Start of Task inputs

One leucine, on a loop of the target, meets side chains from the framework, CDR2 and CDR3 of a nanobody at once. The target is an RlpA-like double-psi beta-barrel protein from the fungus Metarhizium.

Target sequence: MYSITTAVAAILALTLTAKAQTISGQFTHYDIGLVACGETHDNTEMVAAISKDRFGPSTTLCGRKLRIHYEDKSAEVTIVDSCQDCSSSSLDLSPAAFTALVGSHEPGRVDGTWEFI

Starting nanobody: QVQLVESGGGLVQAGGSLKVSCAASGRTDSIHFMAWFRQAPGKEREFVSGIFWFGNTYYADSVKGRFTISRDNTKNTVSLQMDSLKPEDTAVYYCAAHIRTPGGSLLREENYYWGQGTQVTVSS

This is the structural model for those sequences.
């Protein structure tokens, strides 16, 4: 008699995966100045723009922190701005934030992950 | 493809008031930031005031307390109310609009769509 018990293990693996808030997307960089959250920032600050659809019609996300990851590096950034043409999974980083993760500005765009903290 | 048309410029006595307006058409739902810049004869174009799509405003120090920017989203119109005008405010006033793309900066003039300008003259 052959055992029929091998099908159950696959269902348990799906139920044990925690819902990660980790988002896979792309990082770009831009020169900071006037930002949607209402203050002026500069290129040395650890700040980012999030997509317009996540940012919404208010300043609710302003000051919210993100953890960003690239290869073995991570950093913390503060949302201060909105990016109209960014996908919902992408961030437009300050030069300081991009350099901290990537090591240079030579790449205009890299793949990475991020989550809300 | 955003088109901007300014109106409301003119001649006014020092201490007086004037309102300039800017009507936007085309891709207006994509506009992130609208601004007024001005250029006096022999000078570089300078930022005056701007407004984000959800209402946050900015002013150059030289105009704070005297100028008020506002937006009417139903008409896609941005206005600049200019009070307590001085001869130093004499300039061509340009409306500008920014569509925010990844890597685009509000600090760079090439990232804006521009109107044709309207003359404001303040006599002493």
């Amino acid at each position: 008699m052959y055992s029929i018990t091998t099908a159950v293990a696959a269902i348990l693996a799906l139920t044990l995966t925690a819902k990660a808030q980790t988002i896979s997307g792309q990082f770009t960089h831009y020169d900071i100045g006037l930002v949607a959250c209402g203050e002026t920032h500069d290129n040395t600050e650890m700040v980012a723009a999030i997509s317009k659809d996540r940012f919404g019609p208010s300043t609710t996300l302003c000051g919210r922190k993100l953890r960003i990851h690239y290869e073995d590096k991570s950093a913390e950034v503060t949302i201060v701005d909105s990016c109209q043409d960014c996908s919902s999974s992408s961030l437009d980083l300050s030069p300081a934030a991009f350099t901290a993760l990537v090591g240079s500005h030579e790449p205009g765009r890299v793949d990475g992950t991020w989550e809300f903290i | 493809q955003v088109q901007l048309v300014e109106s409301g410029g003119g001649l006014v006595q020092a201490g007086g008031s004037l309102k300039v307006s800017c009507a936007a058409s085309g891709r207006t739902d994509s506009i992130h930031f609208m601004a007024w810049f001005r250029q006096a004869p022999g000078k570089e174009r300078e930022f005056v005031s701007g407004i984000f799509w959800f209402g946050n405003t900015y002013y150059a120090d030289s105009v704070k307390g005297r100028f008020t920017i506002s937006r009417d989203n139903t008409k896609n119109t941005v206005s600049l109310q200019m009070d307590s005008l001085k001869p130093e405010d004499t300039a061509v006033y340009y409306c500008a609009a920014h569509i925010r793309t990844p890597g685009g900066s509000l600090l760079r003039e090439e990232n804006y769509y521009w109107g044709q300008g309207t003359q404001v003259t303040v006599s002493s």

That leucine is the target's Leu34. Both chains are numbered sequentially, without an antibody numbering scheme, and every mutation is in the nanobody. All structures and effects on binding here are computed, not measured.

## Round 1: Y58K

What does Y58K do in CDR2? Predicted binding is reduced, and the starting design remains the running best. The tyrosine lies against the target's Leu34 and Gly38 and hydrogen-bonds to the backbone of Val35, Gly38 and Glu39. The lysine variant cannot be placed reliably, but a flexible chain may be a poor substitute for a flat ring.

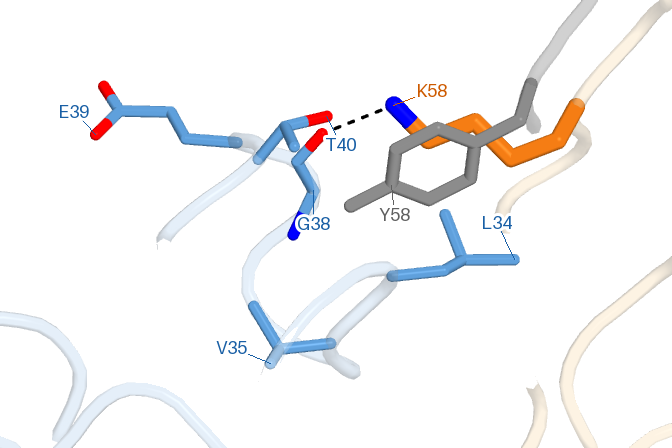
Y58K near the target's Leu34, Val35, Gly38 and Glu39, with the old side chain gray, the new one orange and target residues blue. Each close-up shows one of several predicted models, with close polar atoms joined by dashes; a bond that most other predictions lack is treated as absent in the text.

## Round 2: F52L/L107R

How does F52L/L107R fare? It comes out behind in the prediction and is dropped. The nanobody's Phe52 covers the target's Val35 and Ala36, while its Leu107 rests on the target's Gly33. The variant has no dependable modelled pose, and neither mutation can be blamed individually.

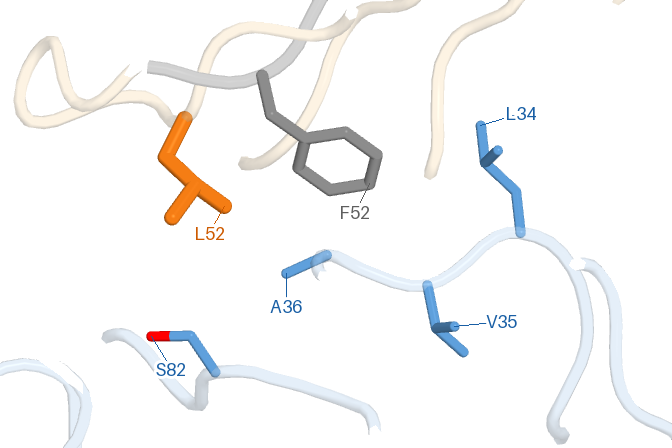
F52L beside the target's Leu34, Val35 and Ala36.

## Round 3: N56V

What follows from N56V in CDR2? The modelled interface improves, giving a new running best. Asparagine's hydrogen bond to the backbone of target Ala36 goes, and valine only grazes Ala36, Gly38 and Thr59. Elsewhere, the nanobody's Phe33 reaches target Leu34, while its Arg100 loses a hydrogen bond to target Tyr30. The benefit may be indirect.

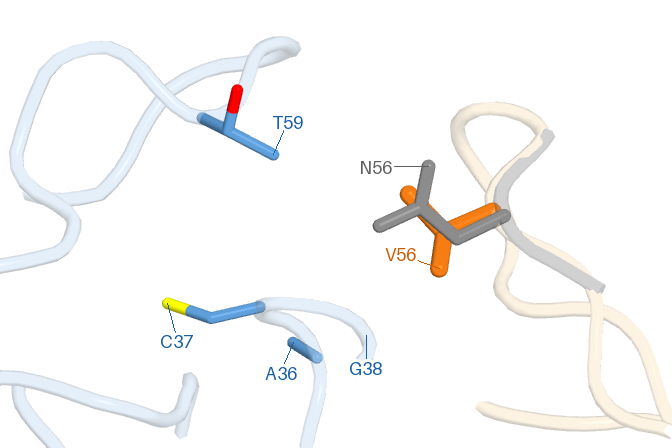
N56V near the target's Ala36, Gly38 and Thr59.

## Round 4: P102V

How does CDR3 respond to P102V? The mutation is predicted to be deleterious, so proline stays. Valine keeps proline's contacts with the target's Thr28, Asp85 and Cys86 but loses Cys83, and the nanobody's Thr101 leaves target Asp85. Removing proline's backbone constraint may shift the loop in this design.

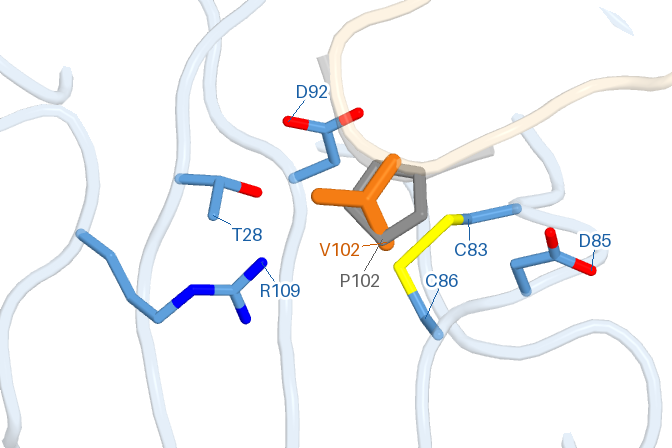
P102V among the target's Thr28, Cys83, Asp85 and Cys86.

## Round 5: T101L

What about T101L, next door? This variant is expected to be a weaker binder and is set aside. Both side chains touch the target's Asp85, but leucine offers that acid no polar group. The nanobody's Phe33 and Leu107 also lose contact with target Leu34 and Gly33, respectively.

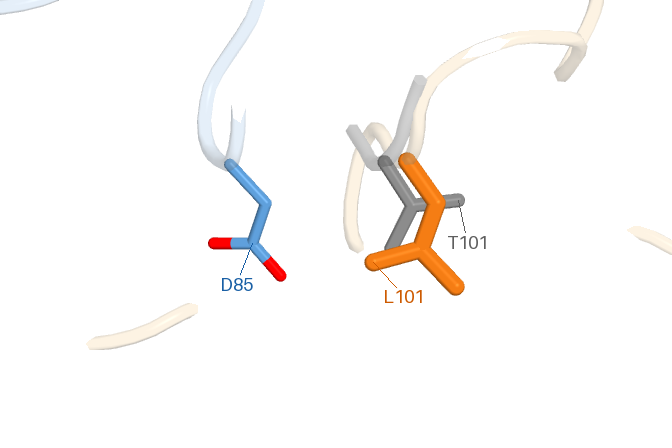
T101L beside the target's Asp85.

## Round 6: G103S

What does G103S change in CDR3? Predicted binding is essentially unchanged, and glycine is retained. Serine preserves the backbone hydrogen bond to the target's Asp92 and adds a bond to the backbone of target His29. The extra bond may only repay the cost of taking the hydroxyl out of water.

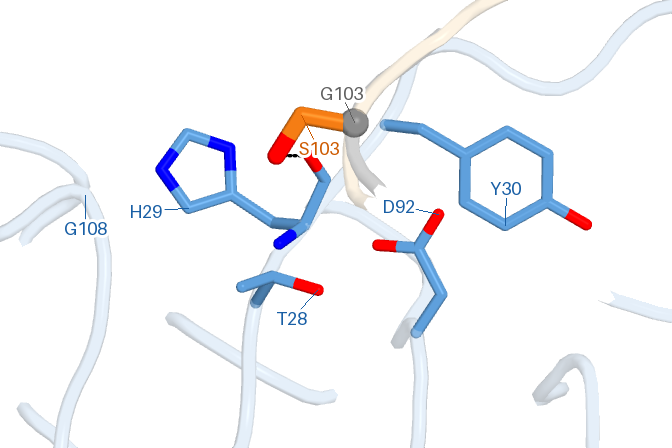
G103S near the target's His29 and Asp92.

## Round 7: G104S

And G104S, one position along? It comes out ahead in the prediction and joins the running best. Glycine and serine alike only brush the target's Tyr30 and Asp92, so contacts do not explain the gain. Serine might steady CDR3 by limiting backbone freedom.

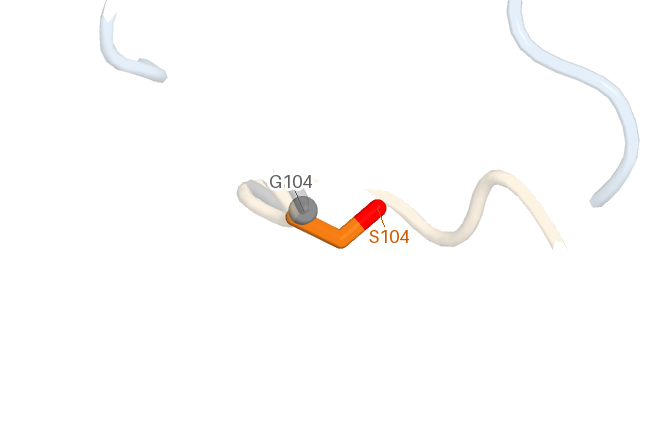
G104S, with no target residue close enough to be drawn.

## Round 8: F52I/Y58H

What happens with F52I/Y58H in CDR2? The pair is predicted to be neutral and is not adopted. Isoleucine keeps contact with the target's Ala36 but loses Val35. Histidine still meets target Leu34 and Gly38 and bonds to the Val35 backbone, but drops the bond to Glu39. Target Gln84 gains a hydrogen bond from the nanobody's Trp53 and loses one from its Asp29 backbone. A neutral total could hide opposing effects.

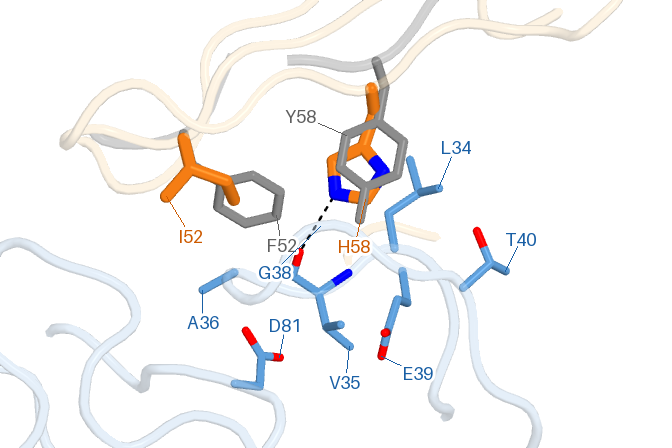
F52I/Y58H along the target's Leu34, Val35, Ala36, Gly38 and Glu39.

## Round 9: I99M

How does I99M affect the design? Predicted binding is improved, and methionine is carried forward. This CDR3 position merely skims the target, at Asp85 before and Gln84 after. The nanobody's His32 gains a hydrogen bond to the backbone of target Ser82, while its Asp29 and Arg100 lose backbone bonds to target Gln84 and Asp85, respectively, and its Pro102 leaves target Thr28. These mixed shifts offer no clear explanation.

End of Task inputs

> What you should do
Wherever a line of the records above contains the string "while", copy that line out.

> Answer below
How does F52L/L107R fare? It comes out behind in the prediction and is dropped. The nanobody's Phe52 covers the target's Val35 and Ala36, while its Leu107 rests on the target's Gly33. The variant has no dependable modelled pose, and neither mutation can be blamed individually.
What follows from N56V in CDR2? The modelled interface improves, giving a new running best. Asparagine's hydrogen bond to the backbone of target Ala36 goes, and valine only grazes Ala36, Gly38 and Thr59. Elsewhere, the nanobody's Phe33 reaches target Leu34, while its Arg100 loses a hydrogen bond to target Tyr30. The benefit may be indirect.
How does I99M affect the design? Predicted binding is improved, and methionine is carried forward. This CDR3 position merely skims the target, at Asp85 before and Gln84 after. The nanobody's His32 gains a hydrogen bond to the backbone of target Ser82, while its Asp29 and Arg100 lose backbone bonds to target Gln84 and Asp85, respectively, and its Pro102 leaves target Thr28. These mixed shifts offer no clear explanation.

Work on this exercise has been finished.